In six-hour testimony, ex-PM admits he should have clarified reports of 45-minute claim but denies deception

Tony Blair gives evidence at Iraq Inquiry

Tony Blair at the Iraq inquiry in London. Photograph: EPA

The threat

The Chilcot inquiry heard that Tony Blair's "mindset" dramatically changed on 11 September 2001. The attacks had a profound influence on his approach to risks and threats, including now from Iran, a country he named on numerous occasions. "The crucial thing after September 11 was the calculus of risk changed," he said in his opening evidence. "I never regarded September 11 as an attack on America, I regarded it as an attack on us."

He made clear, therefore, that it did not matter there was no evidence of any link between Saddam Hussein and al-Qaida: Britain, and the US, could no longer tolerate the risk posed by countries that had, or wanted to acquire, weapons of mass destruction.

September 11 "completely changed our assessment of where the risks lay", Blair told the inquiry. He added: "The primary consideration for me was to send an absolutely powerful message after September 11 – if you were a regime engaged in WMD, you had to stop." That was particularly the case with "brutal" regimes. "The nature of the regime did make a difference to the nature of the WMD threat," Blair insisted.

He said that was why "today" he believed Iran, a country "linked up with terrorist groups", posed a particularly dangerous threat. He referred to intelligence on Saddam's plans to acquire nuclear weapons. He added: "We face the same problem about Iran today."
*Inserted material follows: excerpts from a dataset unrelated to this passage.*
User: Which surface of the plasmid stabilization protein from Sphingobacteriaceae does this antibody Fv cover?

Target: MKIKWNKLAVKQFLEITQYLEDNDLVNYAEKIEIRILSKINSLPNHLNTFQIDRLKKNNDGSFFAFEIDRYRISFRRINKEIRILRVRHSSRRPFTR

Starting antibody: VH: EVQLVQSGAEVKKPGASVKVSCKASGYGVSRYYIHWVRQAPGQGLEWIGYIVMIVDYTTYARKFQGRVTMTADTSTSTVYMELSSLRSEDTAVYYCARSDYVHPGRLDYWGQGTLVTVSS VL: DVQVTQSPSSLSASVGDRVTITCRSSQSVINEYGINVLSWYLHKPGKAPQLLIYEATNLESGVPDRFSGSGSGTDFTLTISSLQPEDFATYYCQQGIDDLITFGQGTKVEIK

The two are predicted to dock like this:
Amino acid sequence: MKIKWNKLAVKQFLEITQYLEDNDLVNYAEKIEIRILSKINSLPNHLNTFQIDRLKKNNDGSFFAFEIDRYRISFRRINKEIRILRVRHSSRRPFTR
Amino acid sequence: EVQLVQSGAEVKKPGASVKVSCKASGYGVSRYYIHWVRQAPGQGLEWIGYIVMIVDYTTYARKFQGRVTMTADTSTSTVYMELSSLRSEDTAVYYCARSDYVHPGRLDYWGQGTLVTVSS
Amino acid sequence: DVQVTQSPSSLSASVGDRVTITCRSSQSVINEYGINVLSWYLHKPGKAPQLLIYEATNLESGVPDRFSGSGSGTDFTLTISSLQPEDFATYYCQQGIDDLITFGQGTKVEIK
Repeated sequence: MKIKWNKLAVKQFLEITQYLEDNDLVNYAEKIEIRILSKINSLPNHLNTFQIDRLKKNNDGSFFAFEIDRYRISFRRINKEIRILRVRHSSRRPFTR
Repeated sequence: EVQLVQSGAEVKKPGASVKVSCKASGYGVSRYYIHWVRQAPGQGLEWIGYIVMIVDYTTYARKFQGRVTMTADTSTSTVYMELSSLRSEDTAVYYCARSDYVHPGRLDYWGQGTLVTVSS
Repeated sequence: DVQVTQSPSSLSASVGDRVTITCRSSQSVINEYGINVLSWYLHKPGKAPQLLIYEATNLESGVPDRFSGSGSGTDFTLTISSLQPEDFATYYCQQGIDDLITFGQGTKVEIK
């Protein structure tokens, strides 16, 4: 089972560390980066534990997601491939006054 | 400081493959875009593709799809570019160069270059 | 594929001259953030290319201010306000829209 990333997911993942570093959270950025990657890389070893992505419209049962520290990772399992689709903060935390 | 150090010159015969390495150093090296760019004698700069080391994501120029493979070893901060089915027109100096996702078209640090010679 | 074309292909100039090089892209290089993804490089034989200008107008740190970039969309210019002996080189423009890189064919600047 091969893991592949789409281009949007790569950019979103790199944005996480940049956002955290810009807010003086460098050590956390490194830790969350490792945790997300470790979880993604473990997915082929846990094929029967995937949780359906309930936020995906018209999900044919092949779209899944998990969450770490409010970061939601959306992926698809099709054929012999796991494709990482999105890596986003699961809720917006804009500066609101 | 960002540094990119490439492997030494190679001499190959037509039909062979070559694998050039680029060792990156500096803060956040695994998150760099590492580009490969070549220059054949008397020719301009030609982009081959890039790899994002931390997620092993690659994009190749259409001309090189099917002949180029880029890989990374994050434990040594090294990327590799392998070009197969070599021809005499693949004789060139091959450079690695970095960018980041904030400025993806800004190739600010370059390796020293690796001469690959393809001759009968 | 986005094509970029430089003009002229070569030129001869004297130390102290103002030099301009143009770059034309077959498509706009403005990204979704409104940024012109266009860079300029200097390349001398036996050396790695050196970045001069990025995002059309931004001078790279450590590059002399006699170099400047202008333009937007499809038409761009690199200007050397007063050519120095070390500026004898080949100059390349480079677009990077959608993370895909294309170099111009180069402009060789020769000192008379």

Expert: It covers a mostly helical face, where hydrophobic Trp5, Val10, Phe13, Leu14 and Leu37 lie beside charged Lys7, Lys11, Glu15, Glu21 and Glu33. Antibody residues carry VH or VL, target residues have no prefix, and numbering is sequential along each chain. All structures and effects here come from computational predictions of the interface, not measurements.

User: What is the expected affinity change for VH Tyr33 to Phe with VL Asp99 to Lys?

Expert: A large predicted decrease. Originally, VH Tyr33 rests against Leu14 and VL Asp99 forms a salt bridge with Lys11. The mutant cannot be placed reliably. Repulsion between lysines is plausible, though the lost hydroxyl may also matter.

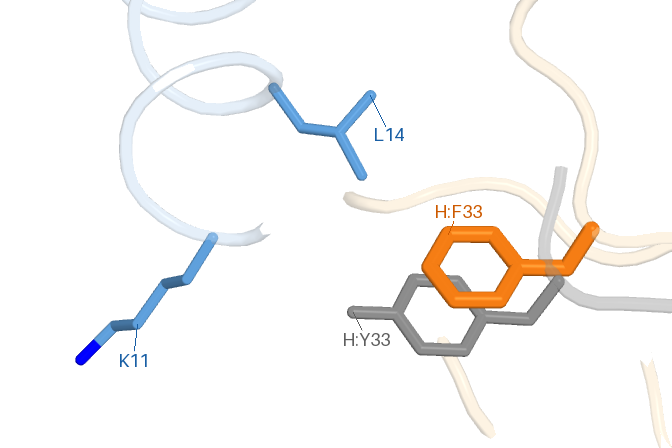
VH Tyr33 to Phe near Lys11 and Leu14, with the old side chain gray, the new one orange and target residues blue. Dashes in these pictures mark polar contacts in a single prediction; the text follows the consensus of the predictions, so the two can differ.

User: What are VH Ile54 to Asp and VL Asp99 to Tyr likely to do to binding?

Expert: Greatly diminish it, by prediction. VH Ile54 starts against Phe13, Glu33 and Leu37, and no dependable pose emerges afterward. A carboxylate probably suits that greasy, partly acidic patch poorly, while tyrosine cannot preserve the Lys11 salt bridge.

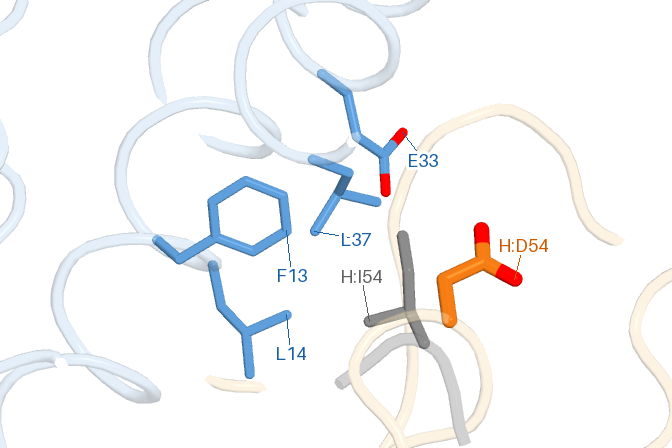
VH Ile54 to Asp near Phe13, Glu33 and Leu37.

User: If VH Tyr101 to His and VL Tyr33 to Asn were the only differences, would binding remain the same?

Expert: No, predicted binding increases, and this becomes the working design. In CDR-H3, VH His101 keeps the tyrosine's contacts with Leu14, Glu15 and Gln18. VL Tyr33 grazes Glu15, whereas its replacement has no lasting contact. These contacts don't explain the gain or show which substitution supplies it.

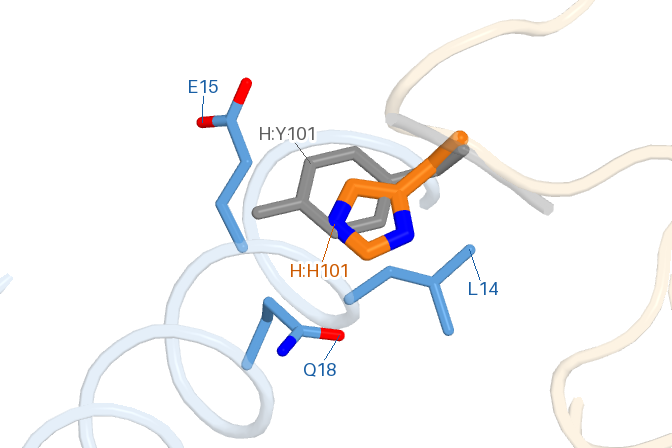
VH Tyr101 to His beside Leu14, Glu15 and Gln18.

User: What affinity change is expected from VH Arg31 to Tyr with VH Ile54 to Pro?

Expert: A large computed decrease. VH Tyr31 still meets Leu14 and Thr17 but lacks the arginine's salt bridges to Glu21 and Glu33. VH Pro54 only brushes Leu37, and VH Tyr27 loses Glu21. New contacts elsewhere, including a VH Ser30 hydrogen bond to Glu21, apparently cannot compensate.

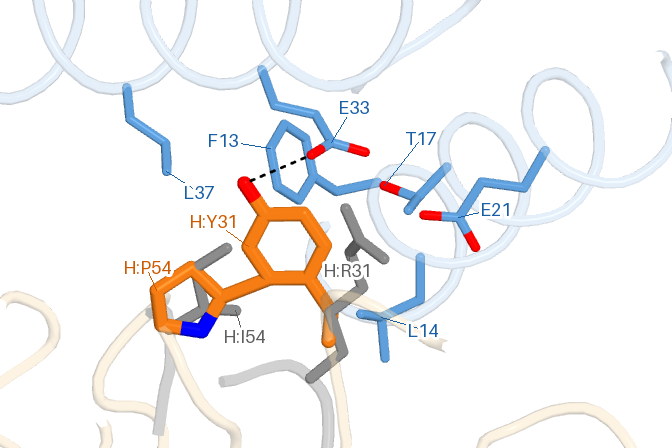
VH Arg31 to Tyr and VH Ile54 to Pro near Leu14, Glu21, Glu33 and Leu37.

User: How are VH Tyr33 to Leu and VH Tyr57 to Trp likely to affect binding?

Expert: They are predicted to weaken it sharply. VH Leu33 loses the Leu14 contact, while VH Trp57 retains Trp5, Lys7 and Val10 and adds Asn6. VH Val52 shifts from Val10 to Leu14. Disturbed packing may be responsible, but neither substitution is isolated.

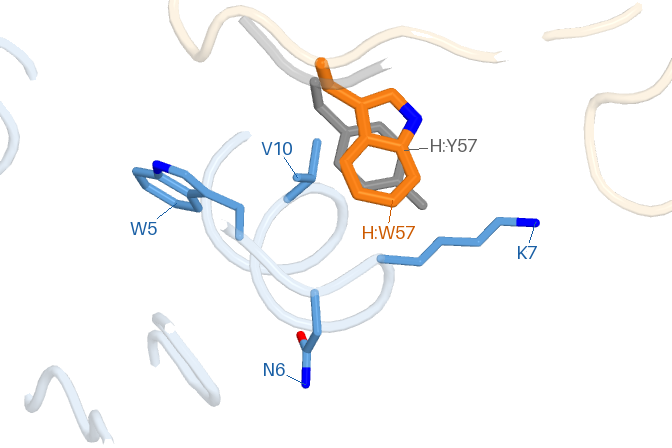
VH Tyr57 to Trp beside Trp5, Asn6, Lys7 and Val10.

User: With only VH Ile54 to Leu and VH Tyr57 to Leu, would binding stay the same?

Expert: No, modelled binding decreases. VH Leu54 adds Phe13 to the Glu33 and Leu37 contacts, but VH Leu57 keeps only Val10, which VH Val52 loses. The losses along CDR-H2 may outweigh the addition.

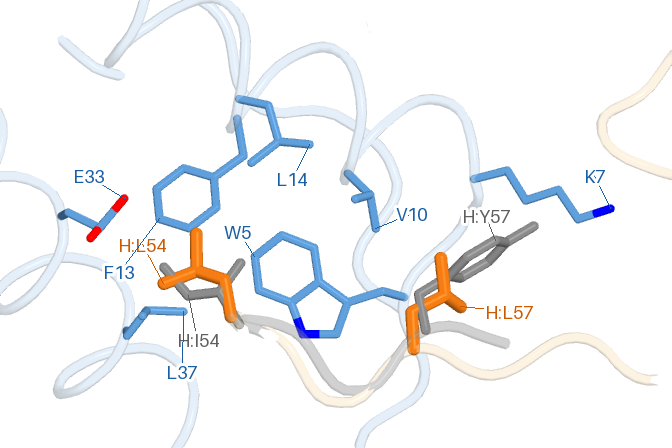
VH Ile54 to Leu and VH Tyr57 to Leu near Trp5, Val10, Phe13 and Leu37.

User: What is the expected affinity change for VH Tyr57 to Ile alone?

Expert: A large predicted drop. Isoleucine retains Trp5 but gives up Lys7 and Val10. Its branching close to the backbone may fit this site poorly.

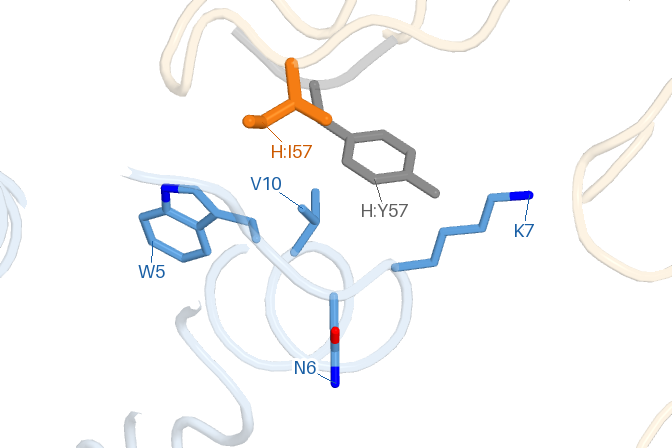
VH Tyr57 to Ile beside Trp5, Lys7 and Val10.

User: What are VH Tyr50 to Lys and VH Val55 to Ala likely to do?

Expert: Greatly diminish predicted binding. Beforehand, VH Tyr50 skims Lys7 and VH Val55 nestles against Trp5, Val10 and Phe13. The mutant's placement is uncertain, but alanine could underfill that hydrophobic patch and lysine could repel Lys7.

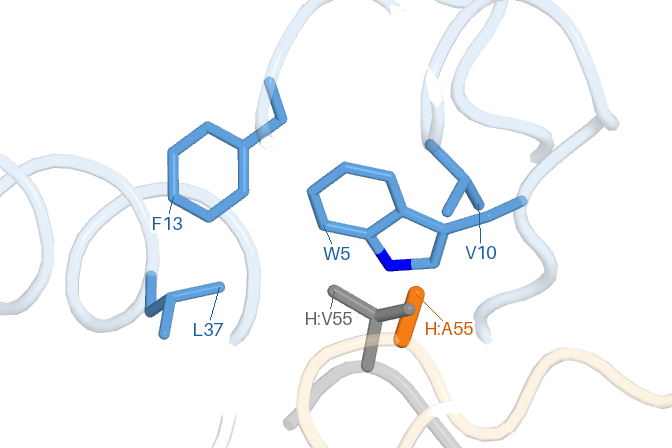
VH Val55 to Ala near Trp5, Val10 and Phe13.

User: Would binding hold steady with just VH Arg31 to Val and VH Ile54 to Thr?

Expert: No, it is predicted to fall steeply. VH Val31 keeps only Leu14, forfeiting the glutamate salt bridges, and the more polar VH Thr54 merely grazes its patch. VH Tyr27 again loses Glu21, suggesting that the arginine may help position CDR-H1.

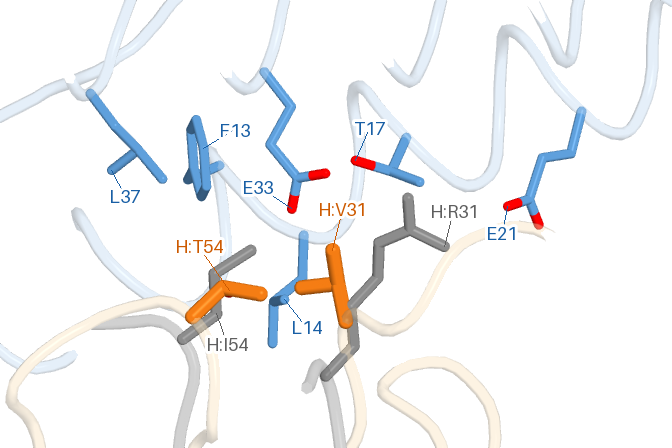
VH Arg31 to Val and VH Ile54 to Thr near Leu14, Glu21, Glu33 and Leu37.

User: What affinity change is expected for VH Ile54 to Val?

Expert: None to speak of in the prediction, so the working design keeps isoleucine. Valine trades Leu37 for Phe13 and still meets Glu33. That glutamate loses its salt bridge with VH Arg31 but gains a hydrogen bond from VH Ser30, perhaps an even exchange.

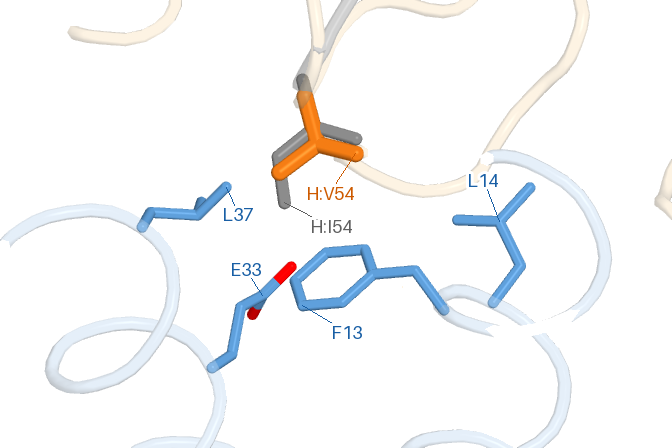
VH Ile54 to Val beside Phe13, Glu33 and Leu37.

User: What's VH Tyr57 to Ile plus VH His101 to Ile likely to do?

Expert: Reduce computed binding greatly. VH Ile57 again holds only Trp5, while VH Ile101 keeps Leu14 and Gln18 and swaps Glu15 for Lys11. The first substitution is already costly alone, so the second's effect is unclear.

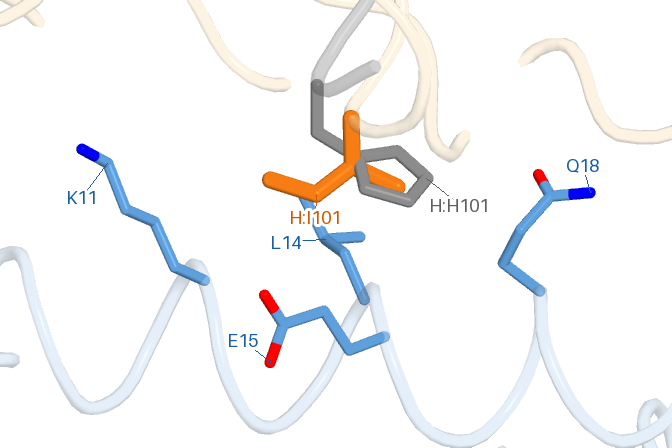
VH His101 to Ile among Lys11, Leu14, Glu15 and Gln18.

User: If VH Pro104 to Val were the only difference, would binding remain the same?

The former prime minister persisted with the theme of combined risks and threats when he was asked why he believed the time had come to invade Iraq in March 2003. He replied: "It's a judgment we had to make. After September 11, I wasn't willing to run that risk … it is not about a lie, a deception, a conspiracy. It is a decision. Could we take that risk? … what this is all about is a risk." RNT

Regime change

Blair dismissed the distinction between disarming Iraq and regime change, an issue at the heart of the widespread view that the invasion would be illegal.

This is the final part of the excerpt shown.